“Una città.it“, mensile di interviste e foto, dedica un intero numero alla presentazione di “Guarire si Può”, della Collana 180 (tutti i volumi su: http://www.edizionialphabeta.it/180. I testi possono essere acquistati anche sulle librerie on line: IBS e In Mondadori)
Barbara Bertoncin intervista Izabel Marin e Silva Bon.
Guarire dalla malattia mentale o comunque riprendersi la propria vita, giorno dopo giorno, senza trionfalismo, con i sintomi che a volte tornano, osando essere perfino orgogliosi della propria esperienza di disagio, fa tutto parte della nozione di recovery che rompe un tabù della psichiatria; cosa aiuta, cosa non aiuta e il difficile rapporto con i farmaci.
Izabel Marin, assistente sociale, lavora nel Dipartimento di Salute Mentale di Trieste. Impegnata nelle esperienze di deistituzionalizzazione in Brasile e in Grecia, ha pubblicato The Persons’ Role in Recovery nel volume collettivo dell’”American Journal of Psychiatric Rehabilitation”, 3, 2005, e (con R. Mezzina) Percorsi soggettivi di guarigione. Studio pilota sui fattori di recovery in salute mentale, in “Rivista Sperimentale di Freniatria”, 1, 2006.
Silva Bon, storica contemporaneista, ha prodotto numerose monografie, saggi, articoli, interventi sulla storia del Novecento. È stata dal 2003 al 2011 presidente dell’Associazione di volontariato culturale di donne Luna e l’Altra. Ha pubblicato, tra l’altro, Donne attraverso. Soglie, spazi, confini, libertà. Storie e riflessioni di donne dopo Franco Basaglia, Centro “Leopoldo Gasparini”, Gorizia 2012. La sua storia è stata pubblicata nel libro Lo chopin partiva, ed. Una città, 2007. Il libro di cui si parla nell’intervista è Guarire si può, Edizioni Alpha Beta 2013.
Cosa intendiamo quando parliamo di “recovery” nella malattia mentale?
SilvaBon. Recovery è un termine anglosassone, difficilmente traducibile in lingua italiana, non esiste una parola analoga, per cui spesso lo si traduce con una perifrasi: con “recovery” si indica la ripresa dopo uno svenimento, il recupero dopo una crisi; è in generale un riaversi, uno stare meglio rispetto ad uno stato precedente. Recovery, ripresa, riaversi, star meglio e anche guarigione non sono più parole tabù in psichiatria. Se fino a qualche anno fa si parlava di cronicità assoluta, di una malattia senza vie d’uscita, in questi due ultimi decenni, nel mondo anglosassone, nei paesi scandinavi, ma anche in Francia, sono nati dei movimenti che promuovono la recovery e che coinvolgono medici, operatori e soprattutto utenti.

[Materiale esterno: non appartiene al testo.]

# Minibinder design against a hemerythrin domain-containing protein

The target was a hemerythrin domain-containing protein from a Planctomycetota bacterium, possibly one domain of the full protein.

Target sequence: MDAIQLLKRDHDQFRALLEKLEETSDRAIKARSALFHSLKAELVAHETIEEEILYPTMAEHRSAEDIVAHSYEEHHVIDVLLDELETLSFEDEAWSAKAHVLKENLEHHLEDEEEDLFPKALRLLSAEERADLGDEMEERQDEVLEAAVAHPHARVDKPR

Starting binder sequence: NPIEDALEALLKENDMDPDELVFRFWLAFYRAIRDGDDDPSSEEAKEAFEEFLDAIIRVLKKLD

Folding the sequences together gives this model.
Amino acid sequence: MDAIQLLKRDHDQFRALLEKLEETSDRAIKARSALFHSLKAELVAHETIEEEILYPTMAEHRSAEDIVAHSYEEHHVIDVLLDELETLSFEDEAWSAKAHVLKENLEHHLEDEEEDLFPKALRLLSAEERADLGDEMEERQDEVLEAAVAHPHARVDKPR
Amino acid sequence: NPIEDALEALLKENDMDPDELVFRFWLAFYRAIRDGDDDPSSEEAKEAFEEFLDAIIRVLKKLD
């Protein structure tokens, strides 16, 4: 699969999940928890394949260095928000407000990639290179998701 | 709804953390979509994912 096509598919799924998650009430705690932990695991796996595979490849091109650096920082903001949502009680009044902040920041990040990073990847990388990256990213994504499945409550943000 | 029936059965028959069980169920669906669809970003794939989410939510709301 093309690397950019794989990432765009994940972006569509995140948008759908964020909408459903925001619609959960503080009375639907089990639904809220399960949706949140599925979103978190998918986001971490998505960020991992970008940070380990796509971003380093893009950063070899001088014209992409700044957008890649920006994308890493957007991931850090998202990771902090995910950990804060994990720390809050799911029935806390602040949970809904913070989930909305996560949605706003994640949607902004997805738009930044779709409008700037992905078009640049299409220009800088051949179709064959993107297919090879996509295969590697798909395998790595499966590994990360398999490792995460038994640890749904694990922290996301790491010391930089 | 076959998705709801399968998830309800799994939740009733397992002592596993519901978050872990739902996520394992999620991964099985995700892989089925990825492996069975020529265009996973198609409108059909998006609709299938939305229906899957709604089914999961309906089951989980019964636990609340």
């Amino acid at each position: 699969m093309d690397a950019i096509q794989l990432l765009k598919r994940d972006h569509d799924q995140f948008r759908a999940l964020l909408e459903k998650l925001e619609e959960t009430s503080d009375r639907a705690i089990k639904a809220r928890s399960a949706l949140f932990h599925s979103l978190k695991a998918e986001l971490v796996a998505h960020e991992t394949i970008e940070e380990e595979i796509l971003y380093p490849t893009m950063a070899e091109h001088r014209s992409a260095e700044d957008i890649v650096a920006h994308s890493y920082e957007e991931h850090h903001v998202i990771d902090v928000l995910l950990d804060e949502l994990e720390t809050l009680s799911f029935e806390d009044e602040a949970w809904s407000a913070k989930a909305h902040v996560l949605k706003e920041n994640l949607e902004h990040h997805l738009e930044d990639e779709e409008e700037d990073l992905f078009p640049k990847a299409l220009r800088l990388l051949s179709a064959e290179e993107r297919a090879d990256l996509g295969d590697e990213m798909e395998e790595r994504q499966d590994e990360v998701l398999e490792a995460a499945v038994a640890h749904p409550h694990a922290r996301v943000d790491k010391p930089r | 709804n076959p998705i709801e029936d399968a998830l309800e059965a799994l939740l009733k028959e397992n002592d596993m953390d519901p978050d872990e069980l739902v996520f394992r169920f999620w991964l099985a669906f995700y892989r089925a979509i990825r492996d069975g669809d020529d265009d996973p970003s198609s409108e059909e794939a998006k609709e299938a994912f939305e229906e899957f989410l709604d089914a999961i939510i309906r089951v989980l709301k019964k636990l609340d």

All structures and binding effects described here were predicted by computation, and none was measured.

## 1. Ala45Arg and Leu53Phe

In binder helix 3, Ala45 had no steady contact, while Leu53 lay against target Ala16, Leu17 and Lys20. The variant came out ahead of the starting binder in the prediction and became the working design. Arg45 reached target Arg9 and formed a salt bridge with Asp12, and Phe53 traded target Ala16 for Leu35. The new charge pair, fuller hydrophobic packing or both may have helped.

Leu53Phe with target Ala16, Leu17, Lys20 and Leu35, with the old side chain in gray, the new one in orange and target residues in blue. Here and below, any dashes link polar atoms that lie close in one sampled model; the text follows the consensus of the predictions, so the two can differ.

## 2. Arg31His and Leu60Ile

IzabelMarin. Quello della recovery è un concetto che è stato elaborato e usato, anche strategicamente, dal movimento degli utenti – mi riferisco in particolare agli Stati Uniti.

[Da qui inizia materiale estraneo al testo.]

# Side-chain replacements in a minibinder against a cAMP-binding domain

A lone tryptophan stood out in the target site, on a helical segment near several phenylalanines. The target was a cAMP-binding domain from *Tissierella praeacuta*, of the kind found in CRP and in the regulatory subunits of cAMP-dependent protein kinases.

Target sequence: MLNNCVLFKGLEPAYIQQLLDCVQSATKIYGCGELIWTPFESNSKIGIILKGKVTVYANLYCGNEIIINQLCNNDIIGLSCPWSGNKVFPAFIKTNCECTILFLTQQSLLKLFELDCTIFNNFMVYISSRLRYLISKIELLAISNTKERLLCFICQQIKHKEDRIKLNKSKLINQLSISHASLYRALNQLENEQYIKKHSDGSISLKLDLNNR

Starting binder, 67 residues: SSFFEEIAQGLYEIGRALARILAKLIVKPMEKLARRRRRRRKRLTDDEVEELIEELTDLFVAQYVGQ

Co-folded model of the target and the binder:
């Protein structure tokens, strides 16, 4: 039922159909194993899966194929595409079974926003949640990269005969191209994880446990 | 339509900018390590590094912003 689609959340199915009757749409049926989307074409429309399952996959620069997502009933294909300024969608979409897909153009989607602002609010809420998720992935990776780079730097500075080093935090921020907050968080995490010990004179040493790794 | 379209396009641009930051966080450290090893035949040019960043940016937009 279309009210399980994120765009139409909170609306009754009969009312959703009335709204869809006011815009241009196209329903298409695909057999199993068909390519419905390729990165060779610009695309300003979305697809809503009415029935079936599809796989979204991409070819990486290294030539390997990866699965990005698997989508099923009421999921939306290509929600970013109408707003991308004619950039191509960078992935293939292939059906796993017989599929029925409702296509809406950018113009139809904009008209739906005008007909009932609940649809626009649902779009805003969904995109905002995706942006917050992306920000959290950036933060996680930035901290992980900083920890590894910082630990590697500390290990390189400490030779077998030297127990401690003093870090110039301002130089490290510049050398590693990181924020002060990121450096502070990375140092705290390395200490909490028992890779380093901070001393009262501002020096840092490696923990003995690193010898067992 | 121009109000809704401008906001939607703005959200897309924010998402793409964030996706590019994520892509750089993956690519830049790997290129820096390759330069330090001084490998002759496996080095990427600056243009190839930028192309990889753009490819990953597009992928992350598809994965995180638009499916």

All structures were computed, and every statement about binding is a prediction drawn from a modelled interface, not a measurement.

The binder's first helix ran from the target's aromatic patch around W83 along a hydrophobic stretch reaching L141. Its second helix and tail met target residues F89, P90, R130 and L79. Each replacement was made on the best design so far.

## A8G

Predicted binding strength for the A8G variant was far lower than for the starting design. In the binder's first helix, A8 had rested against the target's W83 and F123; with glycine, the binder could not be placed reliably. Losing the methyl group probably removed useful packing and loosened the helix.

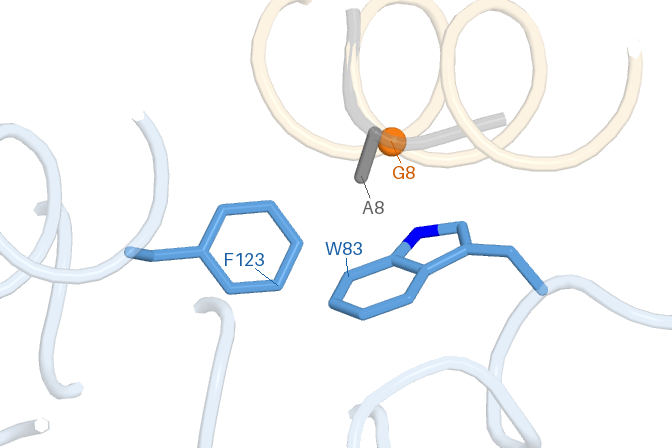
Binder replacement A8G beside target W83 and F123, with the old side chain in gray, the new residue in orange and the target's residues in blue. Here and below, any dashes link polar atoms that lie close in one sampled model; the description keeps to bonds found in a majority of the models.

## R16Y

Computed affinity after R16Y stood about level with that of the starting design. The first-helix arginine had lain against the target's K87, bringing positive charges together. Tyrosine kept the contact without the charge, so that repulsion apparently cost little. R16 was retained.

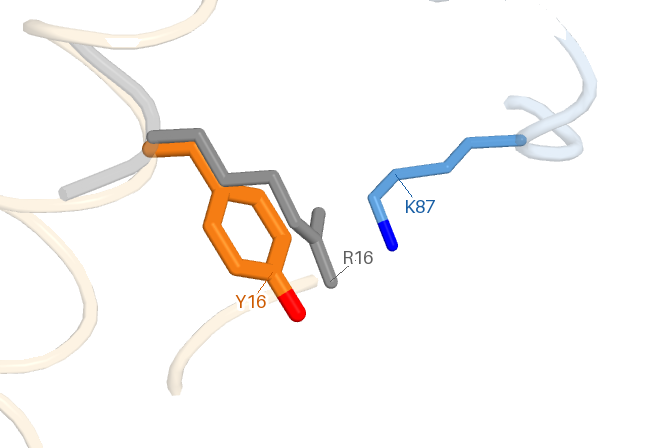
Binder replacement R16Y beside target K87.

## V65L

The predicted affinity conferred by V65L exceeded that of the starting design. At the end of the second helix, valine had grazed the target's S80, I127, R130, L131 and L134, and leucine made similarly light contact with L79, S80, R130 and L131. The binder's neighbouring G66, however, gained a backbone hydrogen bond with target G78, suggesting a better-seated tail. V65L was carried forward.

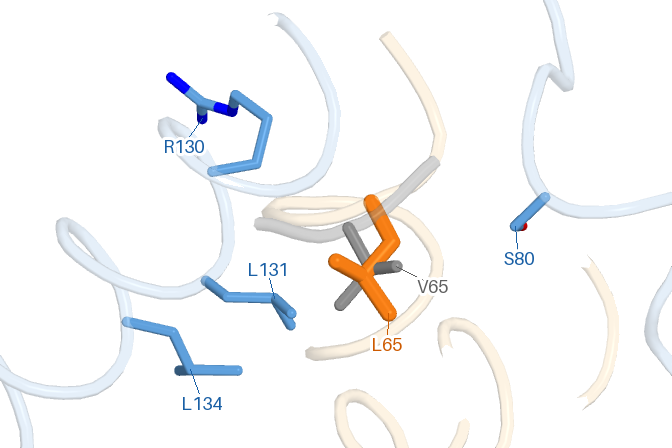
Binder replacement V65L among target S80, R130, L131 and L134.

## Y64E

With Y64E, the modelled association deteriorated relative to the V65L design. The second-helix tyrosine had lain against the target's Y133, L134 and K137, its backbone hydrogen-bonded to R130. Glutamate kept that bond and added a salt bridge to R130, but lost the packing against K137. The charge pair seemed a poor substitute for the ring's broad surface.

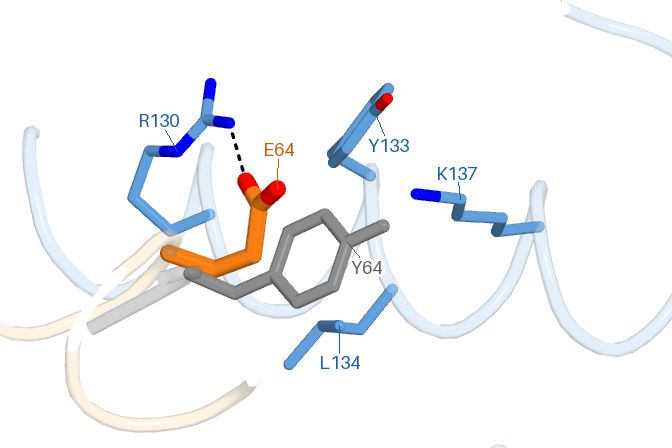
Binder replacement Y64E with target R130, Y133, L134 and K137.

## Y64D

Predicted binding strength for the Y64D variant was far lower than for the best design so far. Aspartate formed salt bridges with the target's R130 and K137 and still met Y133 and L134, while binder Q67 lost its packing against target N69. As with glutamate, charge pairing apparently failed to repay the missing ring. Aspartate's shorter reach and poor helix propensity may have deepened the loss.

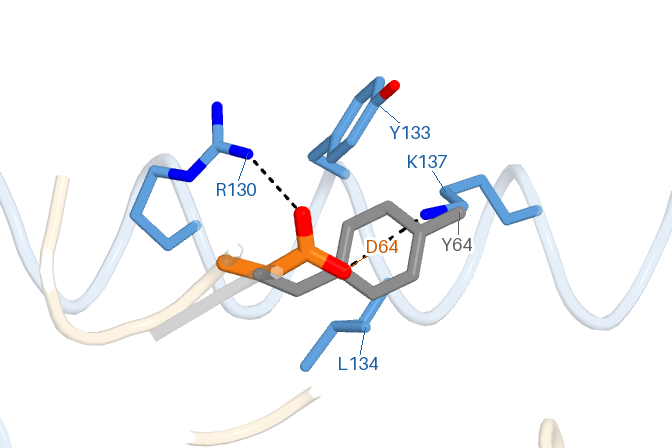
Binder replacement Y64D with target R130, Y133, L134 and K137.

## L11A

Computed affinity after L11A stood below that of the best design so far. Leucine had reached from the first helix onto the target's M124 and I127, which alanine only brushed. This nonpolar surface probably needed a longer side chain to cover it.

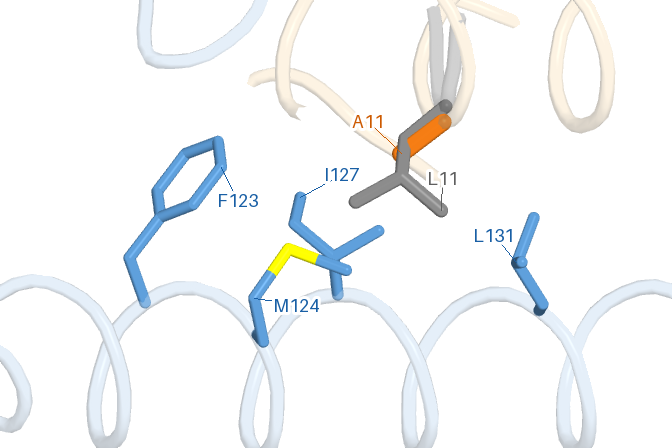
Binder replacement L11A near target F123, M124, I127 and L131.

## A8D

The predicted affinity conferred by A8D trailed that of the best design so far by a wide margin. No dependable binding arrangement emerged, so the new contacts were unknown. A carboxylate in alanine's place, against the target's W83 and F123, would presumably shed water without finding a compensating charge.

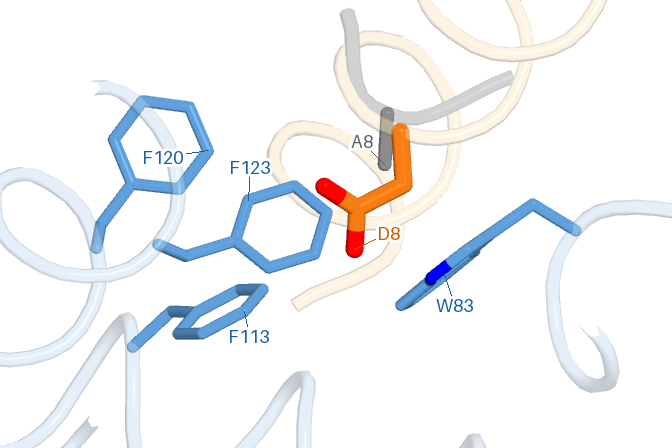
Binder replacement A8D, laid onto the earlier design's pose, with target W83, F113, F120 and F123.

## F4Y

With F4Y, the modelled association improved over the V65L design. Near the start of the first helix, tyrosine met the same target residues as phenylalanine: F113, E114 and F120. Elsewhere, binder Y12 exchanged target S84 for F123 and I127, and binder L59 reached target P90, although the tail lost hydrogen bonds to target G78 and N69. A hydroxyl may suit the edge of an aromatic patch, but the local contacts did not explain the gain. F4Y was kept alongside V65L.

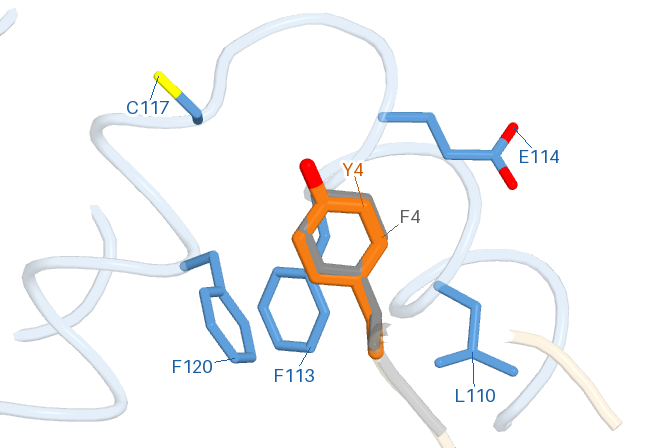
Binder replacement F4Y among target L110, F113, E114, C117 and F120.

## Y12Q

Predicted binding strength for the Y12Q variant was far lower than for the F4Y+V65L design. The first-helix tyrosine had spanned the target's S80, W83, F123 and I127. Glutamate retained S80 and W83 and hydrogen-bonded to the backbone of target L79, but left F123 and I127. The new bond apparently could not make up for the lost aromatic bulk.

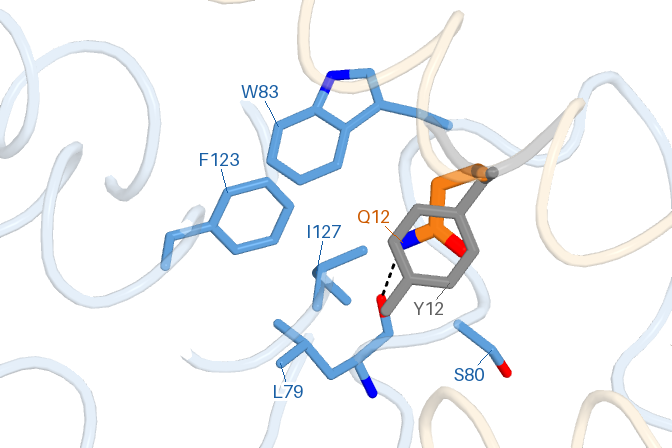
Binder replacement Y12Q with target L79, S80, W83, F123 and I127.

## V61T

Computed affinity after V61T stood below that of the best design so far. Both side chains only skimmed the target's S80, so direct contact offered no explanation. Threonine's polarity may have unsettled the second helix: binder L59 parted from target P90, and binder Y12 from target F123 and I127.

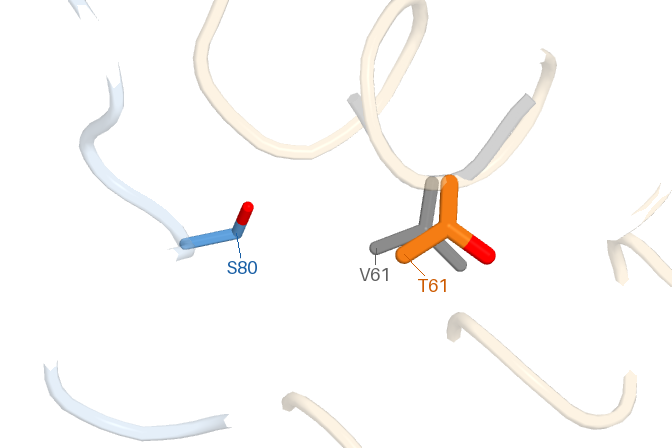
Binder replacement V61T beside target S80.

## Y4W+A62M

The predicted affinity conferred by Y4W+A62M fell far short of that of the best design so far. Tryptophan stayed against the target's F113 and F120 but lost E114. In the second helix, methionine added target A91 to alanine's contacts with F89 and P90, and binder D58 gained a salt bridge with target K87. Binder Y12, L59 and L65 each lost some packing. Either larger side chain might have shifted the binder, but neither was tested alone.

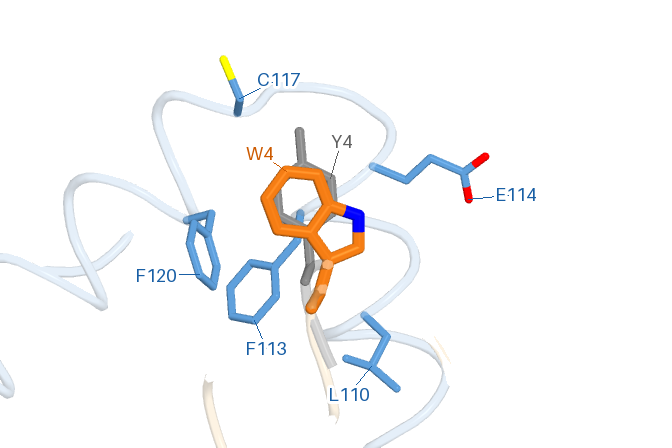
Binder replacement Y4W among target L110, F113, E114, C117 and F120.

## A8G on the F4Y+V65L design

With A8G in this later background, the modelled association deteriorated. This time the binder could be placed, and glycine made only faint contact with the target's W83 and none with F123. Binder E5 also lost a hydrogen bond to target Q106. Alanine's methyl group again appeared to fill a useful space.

La recovery, come nozione, nasce già a partire dagli anni Settanta, quando compaiono i primi risultati degli studi longitudinali sulle persone con una diagnosi di schizofrenia, da cui risulta che una grande percentuale di persone guarivano completamente o comunque registravano un miglioramento significativo, nel senso che vivevano la loro vita in un modo soddisfacente ed erano integrate socialmente. Questo è stato importantissimo. Fino ad allora, si credeva, per esempio, che il disturbo mentale grave non potesse avere altro esito che non fosse la cronicità, l’inguaribilità. Questo è stato un primo passo, ma erano ancora gli studiosi, lo sguardo scientifico, ad andare a definire chi era guarito e chi no. La vera svolta è avvenuta quando le persone hanno incominciato a raccontare dall’interno le proprie esperienze. La persona con una sofferenza psichica ha guadagnato un inedito protagonismo. È a quel punto che il concetto di recovery si delinea meglio: la persona può pure continuare ad esperire dei sintomi o anche a stare male per dei periodi; il dato decisivo è che possa comunque portare avanti il suo progetto di vita.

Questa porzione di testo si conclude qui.